» Problem requirements
Filter the entries that follow, copying every line in which the word "running" appears.

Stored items
=== Section Start ===
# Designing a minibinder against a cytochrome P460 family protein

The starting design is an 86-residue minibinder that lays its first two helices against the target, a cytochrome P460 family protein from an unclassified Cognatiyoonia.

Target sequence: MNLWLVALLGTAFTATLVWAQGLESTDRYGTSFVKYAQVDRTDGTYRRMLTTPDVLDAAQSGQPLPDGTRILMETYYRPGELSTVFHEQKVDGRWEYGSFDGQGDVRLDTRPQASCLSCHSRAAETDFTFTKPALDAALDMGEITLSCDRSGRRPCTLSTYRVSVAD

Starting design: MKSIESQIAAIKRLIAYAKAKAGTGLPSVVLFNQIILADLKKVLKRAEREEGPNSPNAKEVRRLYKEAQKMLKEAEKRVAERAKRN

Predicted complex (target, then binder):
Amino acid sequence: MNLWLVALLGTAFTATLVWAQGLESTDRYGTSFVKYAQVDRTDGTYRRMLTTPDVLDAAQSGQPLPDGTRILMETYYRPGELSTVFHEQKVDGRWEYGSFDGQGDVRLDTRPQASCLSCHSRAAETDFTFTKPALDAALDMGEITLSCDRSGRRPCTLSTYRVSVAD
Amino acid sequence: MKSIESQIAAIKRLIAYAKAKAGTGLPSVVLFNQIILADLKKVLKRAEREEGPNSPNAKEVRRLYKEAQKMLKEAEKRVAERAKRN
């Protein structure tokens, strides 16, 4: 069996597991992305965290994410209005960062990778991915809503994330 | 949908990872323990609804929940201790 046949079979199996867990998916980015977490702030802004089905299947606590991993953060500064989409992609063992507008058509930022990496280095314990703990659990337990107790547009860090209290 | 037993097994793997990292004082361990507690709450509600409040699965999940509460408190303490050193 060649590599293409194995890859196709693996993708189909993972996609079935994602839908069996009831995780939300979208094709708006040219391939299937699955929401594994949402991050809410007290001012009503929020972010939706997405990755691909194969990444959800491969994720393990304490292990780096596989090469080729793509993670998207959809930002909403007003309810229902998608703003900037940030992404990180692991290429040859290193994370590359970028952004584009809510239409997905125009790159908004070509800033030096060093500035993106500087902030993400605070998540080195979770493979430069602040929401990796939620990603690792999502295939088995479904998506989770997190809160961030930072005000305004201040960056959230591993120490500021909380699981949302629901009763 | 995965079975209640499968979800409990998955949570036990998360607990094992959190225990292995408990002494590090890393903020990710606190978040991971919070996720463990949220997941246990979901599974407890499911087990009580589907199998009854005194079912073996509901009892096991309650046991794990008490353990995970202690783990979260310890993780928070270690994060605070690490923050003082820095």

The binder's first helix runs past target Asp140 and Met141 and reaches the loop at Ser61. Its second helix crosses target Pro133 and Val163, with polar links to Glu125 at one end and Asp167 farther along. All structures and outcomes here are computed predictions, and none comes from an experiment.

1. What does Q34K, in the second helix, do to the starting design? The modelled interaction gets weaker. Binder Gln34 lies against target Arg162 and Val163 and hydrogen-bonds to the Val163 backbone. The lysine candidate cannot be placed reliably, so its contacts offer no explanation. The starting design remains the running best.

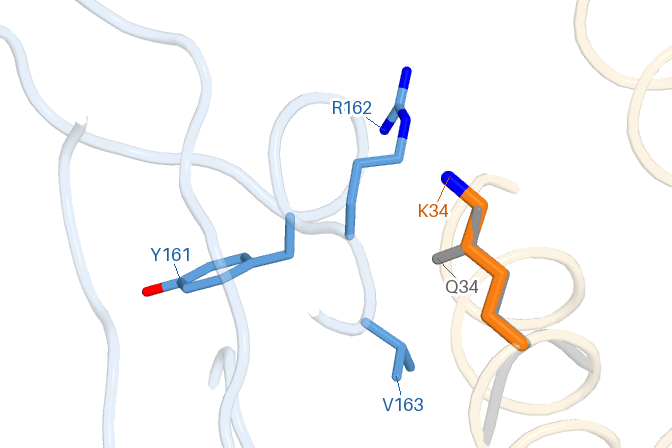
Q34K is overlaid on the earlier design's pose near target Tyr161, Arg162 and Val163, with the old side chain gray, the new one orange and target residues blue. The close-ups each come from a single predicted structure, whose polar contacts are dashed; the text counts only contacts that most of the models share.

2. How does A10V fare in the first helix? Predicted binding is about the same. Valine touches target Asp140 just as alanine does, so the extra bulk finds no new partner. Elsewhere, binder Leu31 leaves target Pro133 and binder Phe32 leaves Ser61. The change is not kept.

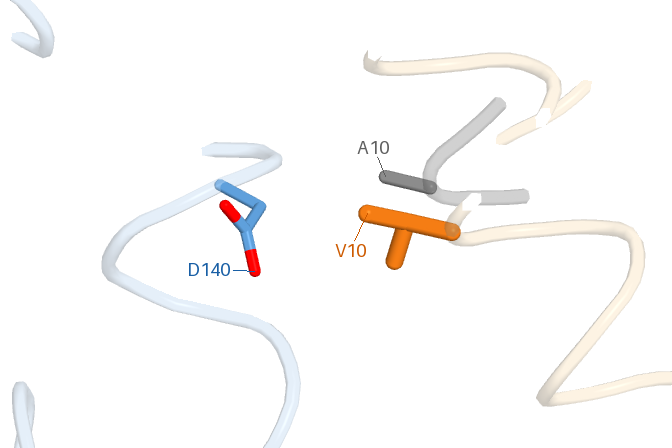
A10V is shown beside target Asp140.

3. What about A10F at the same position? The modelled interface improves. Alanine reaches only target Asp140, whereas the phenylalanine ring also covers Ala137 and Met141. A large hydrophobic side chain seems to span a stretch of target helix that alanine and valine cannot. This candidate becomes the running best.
=== Section End ===
» Result of the task
1. What does Q34K, in the second helix, do to the starting design? The modelled interaction gets weaker. Binder Gln34 lies against target Arg162 and Val163 and hydrogen-bonds to the Val163 backbone. The lysine candidate cannot be placed reliably, so its contacts offer no explanation. The starting design remains the running best.
3. What about A10F at the same position? The modelled interface improves. Alanine reaches only target Asp140, whereas the phenylalanine ring also covers Ala137 and Met141. A large hydrophobic side chain seems to span a stretch of target helix that alanine and valine cannot. This candidate becomes the running best.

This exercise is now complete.